►

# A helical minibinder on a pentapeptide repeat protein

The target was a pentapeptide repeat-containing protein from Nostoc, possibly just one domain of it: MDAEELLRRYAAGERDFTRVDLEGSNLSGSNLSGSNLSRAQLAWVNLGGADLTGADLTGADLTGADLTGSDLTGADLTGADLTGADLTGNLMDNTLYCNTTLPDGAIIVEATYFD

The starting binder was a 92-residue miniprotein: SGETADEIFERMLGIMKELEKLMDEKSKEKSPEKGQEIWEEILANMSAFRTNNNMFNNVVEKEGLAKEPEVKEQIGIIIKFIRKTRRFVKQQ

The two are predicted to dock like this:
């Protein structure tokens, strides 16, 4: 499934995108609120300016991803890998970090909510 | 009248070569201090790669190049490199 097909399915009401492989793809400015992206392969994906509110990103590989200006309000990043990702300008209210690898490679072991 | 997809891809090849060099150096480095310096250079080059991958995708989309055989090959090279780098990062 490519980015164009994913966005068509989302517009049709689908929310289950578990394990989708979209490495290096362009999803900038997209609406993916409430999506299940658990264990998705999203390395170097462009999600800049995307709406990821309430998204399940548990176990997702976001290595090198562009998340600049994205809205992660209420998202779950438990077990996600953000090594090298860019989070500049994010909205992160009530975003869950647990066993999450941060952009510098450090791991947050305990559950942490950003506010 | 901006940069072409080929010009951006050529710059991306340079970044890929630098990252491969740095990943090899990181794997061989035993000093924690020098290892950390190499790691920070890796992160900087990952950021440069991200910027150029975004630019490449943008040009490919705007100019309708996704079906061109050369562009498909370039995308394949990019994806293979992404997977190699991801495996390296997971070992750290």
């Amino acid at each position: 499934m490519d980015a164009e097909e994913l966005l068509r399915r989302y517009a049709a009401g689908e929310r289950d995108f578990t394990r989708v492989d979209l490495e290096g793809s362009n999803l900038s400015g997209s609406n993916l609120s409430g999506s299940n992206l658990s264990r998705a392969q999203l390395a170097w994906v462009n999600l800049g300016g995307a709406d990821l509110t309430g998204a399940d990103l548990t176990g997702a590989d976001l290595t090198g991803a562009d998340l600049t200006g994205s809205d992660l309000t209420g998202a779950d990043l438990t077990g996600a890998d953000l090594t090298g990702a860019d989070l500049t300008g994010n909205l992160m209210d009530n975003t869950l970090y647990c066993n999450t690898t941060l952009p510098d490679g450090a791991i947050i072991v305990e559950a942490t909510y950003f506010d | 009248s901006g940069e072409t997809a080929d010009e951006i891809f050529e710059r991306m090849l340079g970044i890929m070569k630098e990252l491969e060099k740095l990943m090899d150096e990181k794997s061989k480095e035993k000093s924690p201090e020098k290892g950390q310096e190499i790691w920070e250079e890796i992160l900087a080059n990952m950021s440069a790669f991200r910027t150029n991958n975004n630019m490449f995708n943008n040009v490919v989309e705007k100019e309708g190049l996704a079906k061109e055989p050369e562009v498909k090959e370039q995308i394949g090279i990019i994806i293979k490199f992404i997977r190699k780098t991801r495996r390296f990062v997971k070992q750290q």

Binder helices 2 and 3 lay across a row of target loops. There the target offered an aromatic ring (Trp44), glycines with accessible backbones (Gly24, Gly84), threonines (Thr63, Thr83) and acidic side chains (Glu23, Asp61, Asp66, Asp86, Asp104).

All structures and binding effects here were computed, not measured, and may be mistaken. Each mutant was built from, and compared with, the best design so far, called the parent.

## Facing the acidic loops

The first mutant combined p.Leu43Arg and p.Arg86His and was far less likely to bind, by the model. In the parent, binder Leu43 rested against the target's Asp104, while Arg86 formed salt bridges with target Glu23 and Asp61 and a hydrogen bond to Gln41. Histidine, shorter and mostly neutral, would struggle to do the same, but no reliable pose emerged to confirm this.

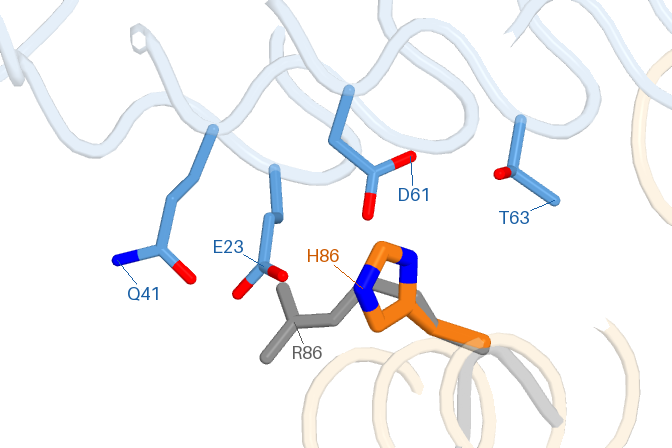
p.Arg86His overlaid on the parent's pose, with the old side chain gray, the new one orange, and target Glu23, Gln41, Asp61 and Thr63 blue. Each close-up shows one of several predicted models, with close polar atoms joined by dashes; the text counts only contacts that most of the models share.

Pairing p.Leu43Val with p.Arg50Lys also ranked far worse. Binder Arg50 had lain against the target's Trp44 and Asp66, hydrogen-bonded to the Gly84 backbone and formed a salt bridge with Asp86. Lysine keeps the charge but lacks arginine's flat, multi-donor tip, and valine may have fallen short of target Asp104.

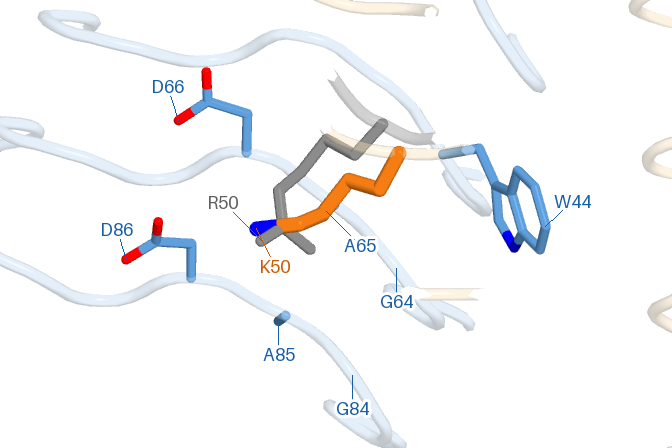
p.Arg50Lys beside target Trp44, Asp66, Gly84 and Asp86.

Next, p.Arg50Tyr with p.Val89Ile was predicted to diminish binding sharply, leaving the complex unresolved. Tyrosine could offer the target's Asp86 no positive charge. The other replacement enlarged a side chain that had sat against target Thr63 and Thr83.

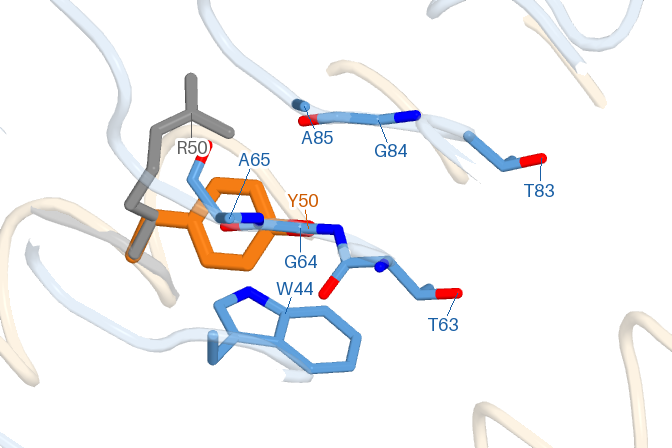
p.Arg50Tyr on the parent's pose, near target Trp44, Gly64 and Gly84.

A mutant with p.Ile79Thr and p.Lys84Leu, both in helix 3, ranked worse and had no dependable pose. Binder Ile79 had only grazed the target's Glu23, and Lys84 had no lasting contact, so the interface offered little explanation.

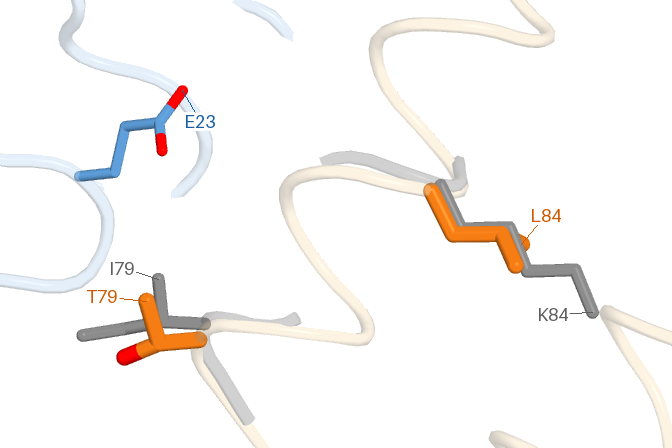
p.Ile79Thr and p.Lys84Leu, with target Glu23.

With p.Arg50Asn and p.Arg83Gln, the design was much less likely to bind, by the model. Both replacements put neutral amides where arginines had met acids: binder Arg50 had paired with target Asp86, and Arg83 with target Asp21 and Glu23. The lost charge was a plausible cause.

◄

## PROBLEM TO WORK ON
Look above for the line with "## Facing the acidic loops" and copy exactly from it through the line with "p.Arg50Tyr on the", both included. Omit the pictures.

## WRITTEN REPLY
## Facing the acidic loops

The first mutant combined p.Leu43Arg and p.Arg86His and was far less likely to bind, by the model. In the parent, binder Leu43 rested against the target's Asp104, while Arg86 formed salt bridges with target Glu23 and Asp61 and a hydrogen bond to Gln41. Histidine, shorter and mostly neutral, would struggle to do the same, but no reliable pose emerged to confirm this.

p.Arg86His overlaid on the parent's pose, with the old side chain gray, the new one orange, and target Glu23, Gln41, Asp61 and Thr63 blue. Each close-up shows one of several predicted models, with close polar atoms joined by dashes; the text counts only contacts that most of the models share.

Pairing p.Leu43Val with p.Arg50Lys also ranked far worse. Binder Arg50 had lain against the target's Trp44 and Asp66, hydrogen-bonded to the Gly84 backbone and formed a salt bridge with Asp86. Lysine keeps the charge but lacks arginine's flat, multi-donor tip, and valine may have fallen short of target Asp104.

p.Arg50Lys beside target Trp44, Asp66, Gly84 and Asp86.

Next, p.Arg50Tyr with p.Val89Ile was predicted to diminish binding sharply, leaving the complex unresolved. Tyrosine could offer the target's Asp86 no positive charge. The other replacement enlarged a side chain that had sat against target Thr63 and Thr83.

p.Arg50Tyr on the parent's pose, near target Trp44, Gly64 and Gly84.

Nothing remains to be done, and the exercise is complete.